_DATASET ENTRIES_

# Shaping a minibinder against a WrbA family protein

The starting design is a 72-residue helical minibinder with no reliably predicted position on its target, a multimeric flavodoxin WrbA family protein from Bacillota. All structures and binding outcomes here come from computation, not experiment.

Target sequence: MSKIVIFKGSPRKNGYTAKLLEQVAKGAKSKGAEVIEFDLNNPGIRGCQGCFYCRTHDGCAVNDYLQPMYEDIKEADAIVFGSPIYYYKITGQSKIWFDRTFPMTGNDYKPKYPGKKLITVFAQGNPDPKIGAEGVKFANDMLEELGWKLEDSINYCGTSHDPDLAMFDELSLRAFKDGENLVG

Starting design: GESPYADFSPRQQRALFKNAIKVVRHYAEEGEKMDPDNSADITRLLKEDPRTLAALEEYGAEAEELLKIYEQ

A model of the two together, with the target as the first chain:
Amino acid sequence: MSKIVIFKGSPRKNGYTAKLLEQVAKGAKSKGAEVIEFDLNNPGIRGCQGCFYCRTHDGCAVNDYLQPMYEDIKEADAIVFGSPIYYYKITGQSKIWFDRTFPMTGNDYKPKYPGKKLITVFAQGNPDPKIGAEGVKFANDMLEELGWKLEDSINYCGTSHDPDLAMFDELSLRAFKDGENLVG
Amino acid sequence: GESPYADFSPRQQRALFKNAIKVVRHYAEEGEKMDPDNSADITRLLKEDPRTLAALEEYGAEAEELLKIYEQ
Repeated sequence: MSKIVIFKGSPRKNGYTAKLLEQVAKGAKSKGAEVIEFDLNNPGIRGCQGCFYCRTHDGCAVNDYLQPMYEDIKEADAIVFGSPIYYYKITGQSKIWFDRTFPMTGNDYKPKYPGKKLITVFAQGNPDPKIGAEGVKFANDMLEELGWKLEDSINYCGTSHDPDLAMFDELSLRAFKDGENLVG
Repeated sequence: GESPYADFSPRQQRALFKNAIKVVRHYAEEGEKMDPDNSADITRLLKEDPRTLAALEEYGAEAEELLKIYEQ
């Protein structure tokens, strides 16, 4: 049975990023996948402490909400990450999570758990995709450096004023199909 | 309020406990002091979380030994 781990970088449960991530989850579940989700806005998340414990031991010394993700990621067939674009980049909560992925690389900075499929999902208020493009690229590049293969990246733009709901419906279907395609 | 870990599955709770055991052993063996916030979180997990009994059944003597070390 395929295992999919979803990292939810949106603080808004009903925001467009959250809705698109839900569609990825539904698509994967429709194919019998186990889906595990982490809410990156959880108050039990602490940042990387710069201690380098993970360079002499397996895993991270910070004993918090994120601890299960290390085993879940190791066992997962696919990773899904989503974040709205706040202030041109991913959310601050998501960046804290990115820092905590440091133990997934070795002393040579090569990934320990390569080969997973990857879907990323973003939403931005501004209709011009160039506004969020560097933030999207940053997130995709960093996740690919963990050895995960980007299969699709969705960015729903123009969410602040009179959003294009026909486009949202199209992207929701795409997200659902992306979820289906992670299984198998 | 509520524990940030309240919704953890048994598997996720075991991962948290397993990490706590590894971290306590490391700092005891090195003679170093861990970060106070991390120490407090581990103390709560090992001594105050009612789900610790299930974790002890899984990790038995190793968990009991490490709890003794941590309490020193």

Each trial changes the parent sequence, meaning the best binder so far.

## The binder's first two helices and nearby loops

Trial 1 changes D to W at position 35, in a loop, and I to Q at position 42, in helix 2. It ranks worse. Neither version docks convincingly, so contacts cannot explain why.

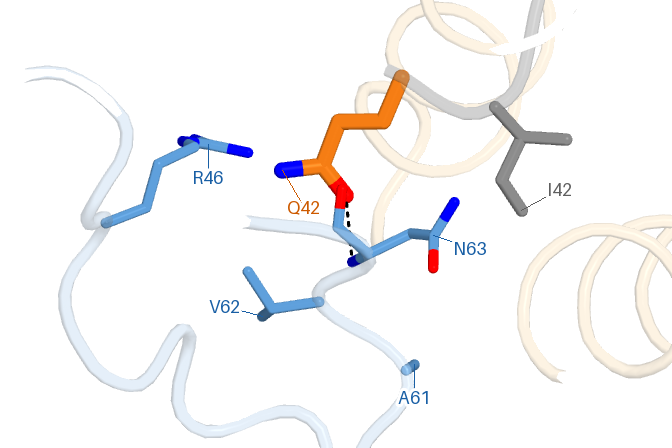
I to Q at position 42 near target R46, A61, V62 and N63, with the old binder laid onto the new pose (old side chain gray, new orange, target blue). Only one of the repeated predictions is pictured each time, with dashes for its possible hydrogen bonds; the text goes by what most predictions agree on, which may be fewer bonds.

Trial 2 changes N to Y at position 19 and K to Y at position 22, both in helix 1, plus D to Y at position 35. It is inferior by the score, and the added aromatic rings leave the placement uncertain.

...

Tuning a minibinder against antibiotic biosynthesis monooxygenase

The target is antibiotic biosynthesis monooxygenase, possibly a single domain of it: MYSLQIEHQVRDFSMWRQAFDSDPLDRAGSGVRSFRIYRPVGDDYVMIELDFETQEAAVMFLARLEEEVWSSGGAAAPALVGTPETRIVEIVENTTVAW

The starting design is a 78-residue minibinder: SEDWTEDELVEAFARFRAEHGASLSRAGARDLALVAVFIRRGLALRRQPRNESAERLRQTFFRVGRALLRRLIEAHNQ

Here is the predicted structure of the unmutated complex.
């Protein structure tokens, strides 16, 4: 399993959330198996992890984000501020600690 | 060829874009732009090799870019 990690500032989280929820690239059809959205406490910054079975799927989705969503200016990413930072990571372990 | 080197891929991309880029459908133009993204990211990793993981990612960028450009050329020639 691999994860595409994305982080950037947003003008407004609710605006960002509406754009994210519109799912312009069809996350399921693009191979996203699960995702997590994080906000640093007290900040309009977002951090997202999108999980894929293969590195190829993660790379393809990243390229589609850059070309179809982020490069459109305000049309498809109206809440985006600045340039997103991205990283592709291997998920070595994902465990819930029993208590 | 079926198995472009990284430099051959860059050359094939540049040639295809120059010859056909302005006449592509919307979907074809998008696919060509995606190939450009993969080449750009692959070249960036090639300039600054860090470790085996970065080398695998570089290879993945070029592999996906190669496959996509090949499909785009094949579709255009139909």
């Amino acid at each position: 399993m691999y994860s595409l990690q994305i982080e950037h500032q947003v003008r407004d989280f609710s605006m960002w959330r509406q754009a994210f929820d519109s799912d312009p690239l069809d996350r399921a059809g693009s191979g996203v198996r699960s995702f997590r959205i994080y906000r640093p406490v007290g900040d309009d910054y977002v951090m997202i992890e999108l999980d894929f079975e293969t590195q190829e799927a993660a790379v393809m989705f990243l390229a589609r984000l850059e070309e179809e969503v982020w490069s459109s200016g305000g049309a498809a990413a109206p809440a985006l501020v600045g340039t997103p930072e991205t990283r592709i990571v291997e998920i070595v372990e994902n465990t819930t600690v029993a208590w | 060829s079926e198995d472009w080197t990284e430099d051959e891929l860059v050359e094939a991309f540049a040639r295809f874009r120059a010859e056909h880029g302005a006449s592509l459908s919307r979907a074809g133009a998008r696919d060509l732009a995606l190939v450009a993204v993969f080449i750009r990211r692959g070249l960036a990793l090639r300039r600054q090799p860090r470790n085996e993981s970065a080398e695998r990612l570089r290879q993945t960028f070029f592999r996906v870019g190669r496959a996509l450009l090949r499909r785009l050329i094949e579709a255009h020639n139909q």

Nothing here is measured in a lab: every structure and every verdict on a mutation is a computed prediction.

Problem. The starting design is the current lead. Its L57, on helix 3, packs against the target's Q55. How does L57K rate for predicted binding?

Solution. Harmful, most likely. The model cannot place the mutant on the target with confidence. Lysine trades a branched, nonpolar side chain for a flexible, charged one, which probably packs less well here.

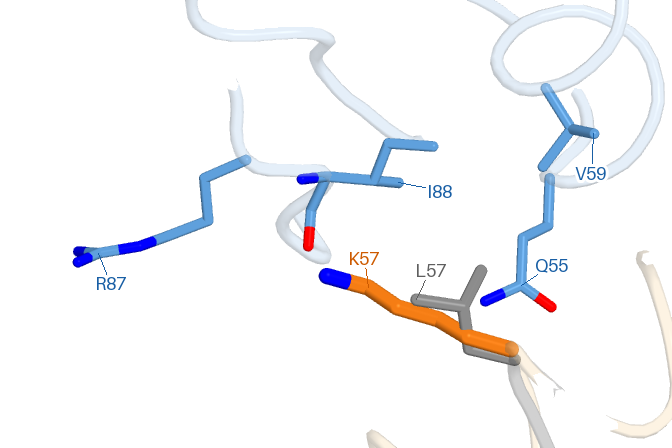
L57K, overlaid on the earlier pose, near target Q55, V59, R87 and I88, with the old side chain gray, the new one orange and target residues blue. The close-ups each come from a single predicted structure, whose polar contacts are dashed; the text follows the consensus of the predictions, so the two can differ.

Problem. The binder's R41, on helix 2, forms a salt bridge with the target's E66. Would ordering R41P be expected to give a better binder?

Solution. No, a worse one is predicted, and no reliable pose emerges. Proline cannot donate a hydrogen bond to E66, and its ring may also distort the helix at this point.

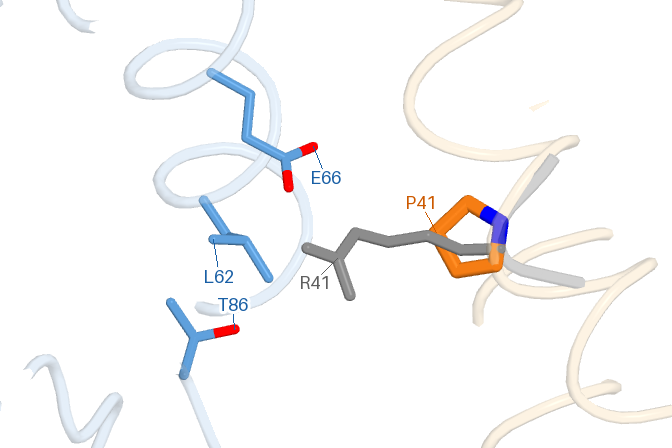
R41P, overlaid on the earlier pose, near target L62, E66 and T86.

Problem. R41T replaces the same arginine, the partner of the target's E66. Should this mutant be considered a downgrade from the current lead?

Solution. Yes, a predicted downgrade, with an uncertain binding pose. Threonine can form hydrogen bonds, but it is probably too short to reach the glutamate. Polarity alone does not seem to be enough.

_WHAT THE TASK REQUIRES_
Transcribe the records above exactly, beginning at the line that contains "acid at each" and ending with the line that contains "Solution. Harmful, most", both included, and nothing else.

_WRITTEN SOLUTION_
């Amino acid at each position: 399993m691999y994860s595409l990690q994305i982080e950037h500032q947003v003008r407004d989280f609710s605006m960002w959330r509406q754009a994210f929820d519109s799912d312009p690239l069809d996350r399921a059809g693009s191979g996203v198996r699960s995702f997590r959205i994080y906000r640093p406490v007290g900040d309009d910054y977002v951090m997202i992890e999108l999980d894929f079975e293969t590195q190829e799927a993660a790379v393809m989705f990243l390229a589609r984000l850059e070309e179809e969503v982020w490069s459109s200016g305000g049309a498809a990413a109206p809440a985006l501020v600045g340039t997103p930072e991205t990283r592709i990571v291997e998920i070595v372990e994902n465990t819930t600690v029993a208590w | 060829s079926e198995d472009w080197t990284e430099d051959e891929l860059v050359e094939a991309f540049a040639r295809f874009r120059a010859e056909h880029g302005a006449s592509l459908s919307r979907a074809g133009a998008r696919d060509l732009a995606l190939v450009a993204v993969f080449i750009r990211r692959g070249l960036a990793l090639r300039r600054q090799p860090r470790n085996e993981s970065a080398e695998r990612l570089r290879q993945t960028f070029f592999r996906v870019g190669r496959a996509l450009l090949r499909r785009l050329i094949e579709a255009h020639n139909q």

Nothing here is measured in a lab: every structure and every verdict on a mutation is a computed prediction.

Problem. The starting design is the current lead. Its L57, on helix 3, packs against the target's Q55. How does L57K rate for predicted binding?

Solution. Harmful, most likely. The model cannot place the mutant on the target with confidence. Lysine trades a branched, nonpolar side chain for a flexible, charged one, which probably packs less well here.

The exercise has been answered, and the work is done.